MMN (Multifocal Motor Neuropathy) is a finite disorder in which important fields of various motor nerves are attacked by one’s own immune system. Typically, MMN is slowly progressive, appear in asymmetrical weakness of a patient’s limbs. Patients generally develop weakness in their hand(s), resulting in dropping of objects or consistently inability to turn a key in a lock. The weakness associated with MMN can be recognized as fitting a specific nerve territory. There is essentially no numbness, tingling, or pain. Patients with MMN can have other manifestation counting blink, or small random dimpling of the muscle under the skin which neurologists call fasciculation’s.

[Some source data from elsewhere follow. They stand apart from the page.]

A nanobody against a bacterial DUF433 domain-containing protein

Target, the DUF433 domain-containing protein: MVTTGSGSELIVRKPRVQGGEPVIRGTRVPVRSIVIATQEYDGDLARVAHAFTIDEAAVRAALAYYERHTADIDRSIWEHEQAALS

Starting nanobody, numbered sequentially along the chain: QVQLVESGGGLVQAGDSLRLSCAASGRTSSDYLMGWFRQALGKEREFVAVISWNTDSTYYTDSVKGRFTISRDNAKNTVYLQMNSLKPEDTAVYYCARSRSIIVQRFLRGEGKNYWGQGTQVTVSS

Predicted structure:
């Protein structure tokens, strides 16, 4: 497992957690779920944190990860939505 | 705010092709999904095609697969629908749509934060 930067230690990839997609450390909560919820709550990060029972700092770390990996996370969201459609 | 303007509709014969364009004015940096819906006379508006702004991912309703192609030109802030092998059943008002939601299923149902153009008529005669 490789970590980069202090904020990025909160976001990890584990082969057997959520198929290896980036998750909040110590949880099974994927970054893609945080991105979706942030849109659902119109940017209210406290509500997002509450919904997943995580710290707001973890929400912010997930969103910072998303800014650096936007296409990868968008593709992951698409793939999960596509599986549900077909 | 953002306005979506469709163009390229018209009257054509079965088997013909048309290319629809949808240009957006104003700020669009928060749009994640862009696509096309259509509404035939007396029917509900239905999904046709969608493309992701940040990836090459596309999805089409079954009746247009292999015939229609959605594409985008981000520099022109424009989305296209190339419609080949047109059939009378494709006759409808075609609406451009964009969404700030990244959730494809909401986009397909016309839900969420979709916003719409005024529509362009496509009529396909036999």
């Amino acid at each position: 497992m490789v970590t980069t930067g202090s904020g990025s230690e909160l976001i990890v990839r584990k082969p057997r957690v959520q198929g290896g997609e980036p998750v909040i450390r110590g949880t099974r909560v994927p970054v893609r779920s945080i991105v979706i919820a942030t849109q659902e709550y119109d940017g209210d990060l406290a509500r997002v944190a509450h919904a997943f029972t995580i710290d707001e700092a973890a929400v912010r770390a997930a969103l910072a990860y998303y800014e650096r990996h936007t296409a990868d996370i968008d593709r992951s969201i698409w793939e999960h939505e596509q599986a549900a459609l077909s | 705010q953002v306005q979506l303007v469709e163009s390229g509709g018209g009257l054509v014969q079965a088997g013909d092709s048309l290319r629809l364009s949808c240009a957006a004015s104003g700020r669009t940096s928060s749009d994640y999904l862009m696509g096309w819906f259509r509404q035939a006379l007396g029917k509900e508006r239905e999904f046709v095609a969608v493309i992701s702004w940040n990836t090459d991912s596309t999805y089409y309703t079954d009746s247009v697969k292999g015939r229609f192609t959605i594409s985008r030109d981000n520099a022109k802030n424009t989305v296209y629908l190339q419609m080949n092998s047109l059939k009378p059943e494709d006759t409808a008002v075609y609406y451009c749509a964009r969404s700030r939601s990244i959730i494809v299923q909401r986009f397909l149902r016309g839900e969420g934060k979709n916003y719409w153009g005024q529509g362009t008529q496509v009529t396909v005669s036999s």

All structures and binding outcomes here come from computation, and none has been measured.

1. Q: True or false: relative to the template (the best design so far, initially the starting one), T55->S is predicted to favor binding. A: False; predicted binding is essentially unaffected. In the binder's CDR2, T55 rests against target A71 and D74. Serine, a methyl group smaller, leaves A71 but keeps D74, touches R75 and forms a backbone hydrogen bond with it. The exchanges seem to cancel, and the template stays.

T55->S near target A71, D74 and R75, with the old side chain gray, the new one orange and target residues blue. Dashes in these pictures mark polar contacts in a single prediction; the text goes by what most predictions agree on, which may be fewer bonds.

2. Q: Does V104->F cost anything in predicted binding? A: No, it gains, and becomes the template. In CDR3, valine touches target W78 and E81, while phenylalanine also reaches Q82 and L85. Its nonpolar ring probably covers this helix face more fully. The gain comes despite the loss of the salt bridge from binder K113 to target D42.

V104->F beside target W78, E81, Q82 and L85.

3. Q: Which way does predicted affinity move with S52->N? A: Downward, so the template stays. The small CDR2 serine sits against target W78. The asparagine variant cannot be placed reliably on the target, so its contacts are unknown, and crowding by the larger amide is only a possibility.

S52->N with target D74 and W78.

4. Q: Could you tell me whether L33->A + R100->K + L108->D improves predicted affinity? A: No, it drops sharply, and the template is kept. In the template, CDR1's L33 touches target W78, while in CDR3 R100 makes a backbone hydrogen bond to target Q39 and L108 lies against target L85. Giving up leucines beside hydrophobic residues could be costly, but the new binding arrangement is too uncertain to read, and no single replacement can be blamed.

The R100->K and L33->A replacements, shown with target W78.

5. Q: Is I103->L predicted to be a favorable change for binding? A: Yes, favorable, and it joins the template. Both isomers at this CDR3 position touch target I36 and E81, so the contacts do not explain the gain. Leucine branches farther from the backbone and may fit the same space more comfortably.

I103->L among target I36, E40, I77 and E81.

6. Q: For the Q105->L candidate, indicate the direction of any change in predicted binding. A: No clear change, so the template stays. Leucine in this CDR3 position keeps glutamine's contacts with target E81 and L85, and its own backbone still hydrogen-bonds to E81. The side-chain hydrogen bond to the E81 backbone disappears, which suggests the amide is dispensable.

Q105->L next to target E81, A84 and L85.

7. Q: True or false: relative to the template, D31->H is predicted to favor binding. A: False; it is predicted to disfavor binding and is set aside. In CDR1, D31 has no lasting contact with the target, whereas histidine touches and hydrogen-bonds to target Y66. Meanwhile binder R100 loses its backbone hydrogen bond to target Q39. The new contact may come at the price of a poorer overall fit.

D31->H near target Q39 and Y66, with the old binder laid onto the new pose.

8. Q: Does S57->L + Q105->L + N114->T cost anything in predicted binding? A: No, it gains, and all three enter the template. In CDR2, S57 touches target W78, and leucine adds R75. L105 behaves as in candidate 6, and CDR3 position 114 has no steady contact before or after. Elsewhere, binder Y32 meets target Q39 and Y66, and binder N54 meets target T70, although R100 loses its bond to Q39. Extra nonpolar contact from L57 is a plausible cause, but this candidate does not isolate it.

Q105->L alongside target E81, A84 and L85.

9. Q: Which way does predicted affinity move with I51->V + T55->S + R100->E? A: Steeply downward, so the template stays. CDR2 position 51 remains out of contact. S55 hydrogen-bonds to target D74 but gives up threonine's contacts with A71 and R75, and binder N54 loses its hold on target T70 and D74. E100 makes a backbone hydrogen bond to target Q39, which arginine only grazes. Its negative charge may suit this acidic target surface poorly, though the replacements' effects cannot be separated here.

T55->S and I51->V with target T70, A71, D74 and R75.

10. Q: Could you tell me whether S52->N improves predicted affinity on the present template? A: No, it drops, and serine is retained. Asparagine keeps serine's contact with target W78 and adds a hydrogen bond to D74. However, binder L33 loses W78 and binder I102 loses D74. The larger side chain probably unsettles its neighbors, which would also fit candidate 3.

MMN has many features similar to CIDP in that its onset is progressive over time, causing increased disability that reflects the greater number of nerve sites involved. For all that, dissimilar CIDP, MMN is asymmetric and suggest the right and left side of the body differently. Unlike other forms of chronic nerve inflammation, it is thought to never remit. However appropriate treatment that is FDA approved does limit progression and improves function.
What causes MMN?
MMN is describe with increased levels of limited antibodies to GM1, a ganglioside or sugar-accommodate lipid found in peripheral nerve. Antibodies normally protect individuals from viruses and bacteria, but may under certain circumstances bind to and facilitate an immune attack on the peripheral nerve. These antibodies have been catch with newer assessment in almost all of MMN patients. Even if these antibodies do not cause the nerve damage, they may be an important marker for disease and facilitate diagnosis.
How is MMN diagnosed?
The conclusion of MMN is a clinical one that depends on professed that the patient:
1. Has a purely motor anarchy affecting respective nerves
2. There are no UMN (upper motor neuron) signs such as brisk reflexes at the knees or ankles or spasticity in the limbs
3. There is no difficulty speaking or swallowing
4. There are no sensory deficits
5. There is confirmation of important areas of nerve in which electrical impulses are slowed or impede (conduction block) which can be detected on electrophysiology tests.